TASK TO CARRY OUT:
Give the data again in full, with every character unchanged.

Dataset records:
::::::::

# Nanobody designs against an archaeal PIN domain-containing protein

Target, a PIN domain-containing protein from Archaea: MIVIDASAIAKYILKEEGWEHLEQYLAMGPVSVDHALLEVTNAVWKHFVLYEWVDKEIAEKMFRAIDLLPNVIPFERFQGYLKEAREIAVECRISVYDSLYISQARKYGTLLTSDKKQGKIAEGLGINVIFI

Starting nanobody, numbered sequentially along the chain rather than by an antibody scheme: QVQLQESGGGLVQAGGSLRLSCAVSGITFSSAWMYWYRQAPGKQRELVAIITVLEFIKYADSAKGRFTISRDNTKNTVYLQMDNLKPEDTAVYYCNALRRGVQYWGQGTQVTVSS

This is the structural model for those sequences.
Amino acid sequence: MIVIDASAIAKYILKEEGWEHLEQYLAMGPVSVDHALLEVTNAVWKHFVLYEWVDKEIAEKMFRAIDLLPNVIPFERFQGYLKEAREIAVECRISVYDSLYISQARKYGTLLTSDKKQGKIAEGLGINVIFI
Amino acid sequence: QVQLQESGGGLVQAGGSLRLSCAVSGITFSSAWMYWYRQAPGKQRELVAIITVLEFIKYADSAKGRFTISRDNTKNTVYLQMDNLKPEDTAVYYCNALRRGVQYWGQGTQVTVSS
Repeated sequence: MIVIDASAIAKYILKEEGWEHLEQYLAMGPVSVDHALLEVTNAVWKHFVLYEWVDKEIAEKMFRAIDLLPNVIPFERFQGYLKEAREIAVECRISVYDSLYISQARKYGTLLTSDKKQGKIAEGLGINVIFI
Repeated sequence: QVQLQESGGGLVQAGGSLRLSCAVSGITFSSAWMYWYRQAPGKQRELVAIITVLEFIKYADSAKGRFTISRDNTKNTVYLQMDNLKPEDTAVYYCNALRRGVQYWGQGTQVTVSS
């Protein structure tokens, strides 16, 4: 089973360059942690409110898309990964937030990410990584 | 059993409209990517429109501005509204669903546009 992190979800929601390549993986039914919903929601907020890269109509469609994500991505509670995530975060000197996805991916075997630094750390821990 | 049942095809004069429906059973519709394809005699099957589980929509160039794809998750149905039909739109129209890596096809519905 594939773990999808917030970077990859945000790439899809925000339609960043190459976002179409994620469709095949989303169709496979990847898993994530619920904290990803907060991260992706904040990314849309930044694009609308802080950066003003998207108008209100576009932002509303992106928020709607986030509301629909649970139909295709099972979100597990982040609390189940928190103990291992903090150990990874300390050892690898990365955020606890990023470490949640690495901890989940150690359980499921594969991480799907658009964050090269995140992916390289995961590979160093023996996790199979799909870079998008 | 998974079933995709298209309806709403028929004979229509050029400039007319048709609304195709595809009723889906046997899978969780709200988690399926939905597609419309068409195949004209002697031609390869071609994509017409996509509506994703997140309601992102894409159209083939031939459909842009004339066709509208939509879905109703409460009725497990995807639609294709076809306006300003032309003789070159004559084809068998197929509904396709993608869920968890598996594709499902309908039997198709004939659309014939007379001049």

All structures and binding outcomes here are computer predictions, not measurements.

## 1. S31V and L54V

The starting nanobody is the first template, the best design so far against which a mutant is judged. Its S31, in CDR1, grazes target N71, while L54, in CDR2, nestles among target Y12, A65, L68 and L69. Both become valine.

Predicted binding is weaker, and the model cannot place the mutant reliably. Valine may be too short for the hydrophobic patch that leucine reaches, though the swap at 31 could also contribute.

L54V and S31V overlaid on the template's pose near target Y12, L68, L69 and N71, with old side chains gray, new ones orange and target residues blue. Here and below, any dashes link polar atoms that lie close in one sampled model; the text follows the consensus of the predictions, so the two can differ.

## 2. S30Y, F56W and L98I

::::::::

EXERCISE RESPONSE:
# Nanobody designs against an archaeal PIN domain-containing protein

Target, a PIN domain-containing protein from Archaea: MIVIDASAIAKYILKEEGWEHLEQYLAMGPVSVDHALLEVTNAVWKHFVLYEWVDKEIAEKMFRAIDLLPNVIPFERFQGYLKEAREIAVECRISVYDSLYISQARKYGTLLTSDKKQGKIAEGLGINVIFI

Starting nanobody, numbered sequentially along the chain rather than by an antibody scheme: QVQLQESGGGLVQAGGSLRLSCAVSGITFSSAWMYWYRQAPGKQRELVAIITVLEFIKYADSAKGRFTISRDNTKNTVYLQMDNLKPEDTAVYYCNALRRGVQYWGQGTQVTVSS

This is the structural model for those sequences.
Amino acid sequence: MIVIDASAIAKYILKEEGWEHLEQYLAMGPVSVDHALLEVTNAVWKHFVLYEWVDKEIAEKMFRAIDLLPNVIPFERFQGYLKEAREIAVECRISVYDSLYISQARKYGTLLTSDKKQGKIAEGLGINVIFI
Amino acid sequence: QVQLQESGGGLVQAGGSLRLSCAVSGITFSSAWMYWYRQAPGKQRELVAIITVLEFIKYADSAKGRFTISRDNTKNTVYLQMDNLKPEDTAVYYCNALRRGVQYWGQGTQVTVSS
Repeated sequence: MIVIDASAIAKYILKEEGWEHLEQYLAMGPVSVDHALLEVTNAVWKHFVLYEWVDKEIAEKMFRAIDLLPNVIPFERFQGYLKEAREIAVECRISVYDSLYISQARKYGTLLTSDKKQGKIAEGLGINVIFI
Repeated sequence: QVQLQESGGGLVQAGGSLRLSCAVSGITFSSAWMYWYRQAPGKQRELVAIITVLEFIKYADSAKGRFTISRDNTKNTVYLQMDNLKPEDTAVYYCNALRRGVQYWGQGTQVTVSS
């Protein structure tokens, strides 16, 4: 089973360059942690409110898309990964937030990410990584 | 059993409209990517429109501005509204669903546009 992190979800929601390549993986039914919903929601907020890269109509469609994500991505509670995530975060000197996805991916075997630094750390821990 | 049942095809004069429906059973519709394809005699099957589980929509160039794809998750149905039909739109129209890596096809519905 594939773990999808917030970077990859945000790439899809925000339609960043190459976002179409994620469709095949989303169709496979990847898993994530619920904290990803907060991260992706904040990314849309930044694009609308802080950066003003998207108008209100576009932002509303992106928020709607986030509301629909649970139909295709099972979100597990982040609390189940928190103990291992903090150990990874300390050892690898990365955020606890990023470490949640690495901890989940150690359980499921594969991480799907658009964050090269995140992916390289995961590979160093023996996790199979799909870079998008 | 998974079933995709298209309806709403028929004979229509050029400039007319048709609304195709595809009723889906046997899978969780709200988690399926939905597609419309068409195949004209002697031609390869071609994509017409996509509506994703997140309601992102894409159209083939031939459909842009004339066709509208939509879905109703409460009725497990995807639609294709076809306006300003032309003789070159004559084809068998197929509904396709993608869920968890598996594709499902309908039997198709004939659309014939007379001049």

All structures and binding outcomes here are computer predictions, not measurements.

## 1. S31V and L54V

The starting nanobody is the first template, the best design so far against which a mutant is judged. Its S31, in CDR1, grazes target N71, while L54, in CDR2, nestles among target Y12, A65, L68 and L69. Both become valine.

Predicted binding is weaker, and the model cannot place the mutant reliably. Valine may be too short for the hydrophobic patch that leucine reaches, though the swap at 31 could also contribute.

L54V and S31V overlaid on the template's pose near target Y12, L68, L69 and N71, with old side chains gray, new ones orange and target residues blue. Here and below, any dashes link polar atoms that lie close in one sampled model; the text follows the consensus of the predictions, so the two can differ.

## 2. S30Y, F56W and L98I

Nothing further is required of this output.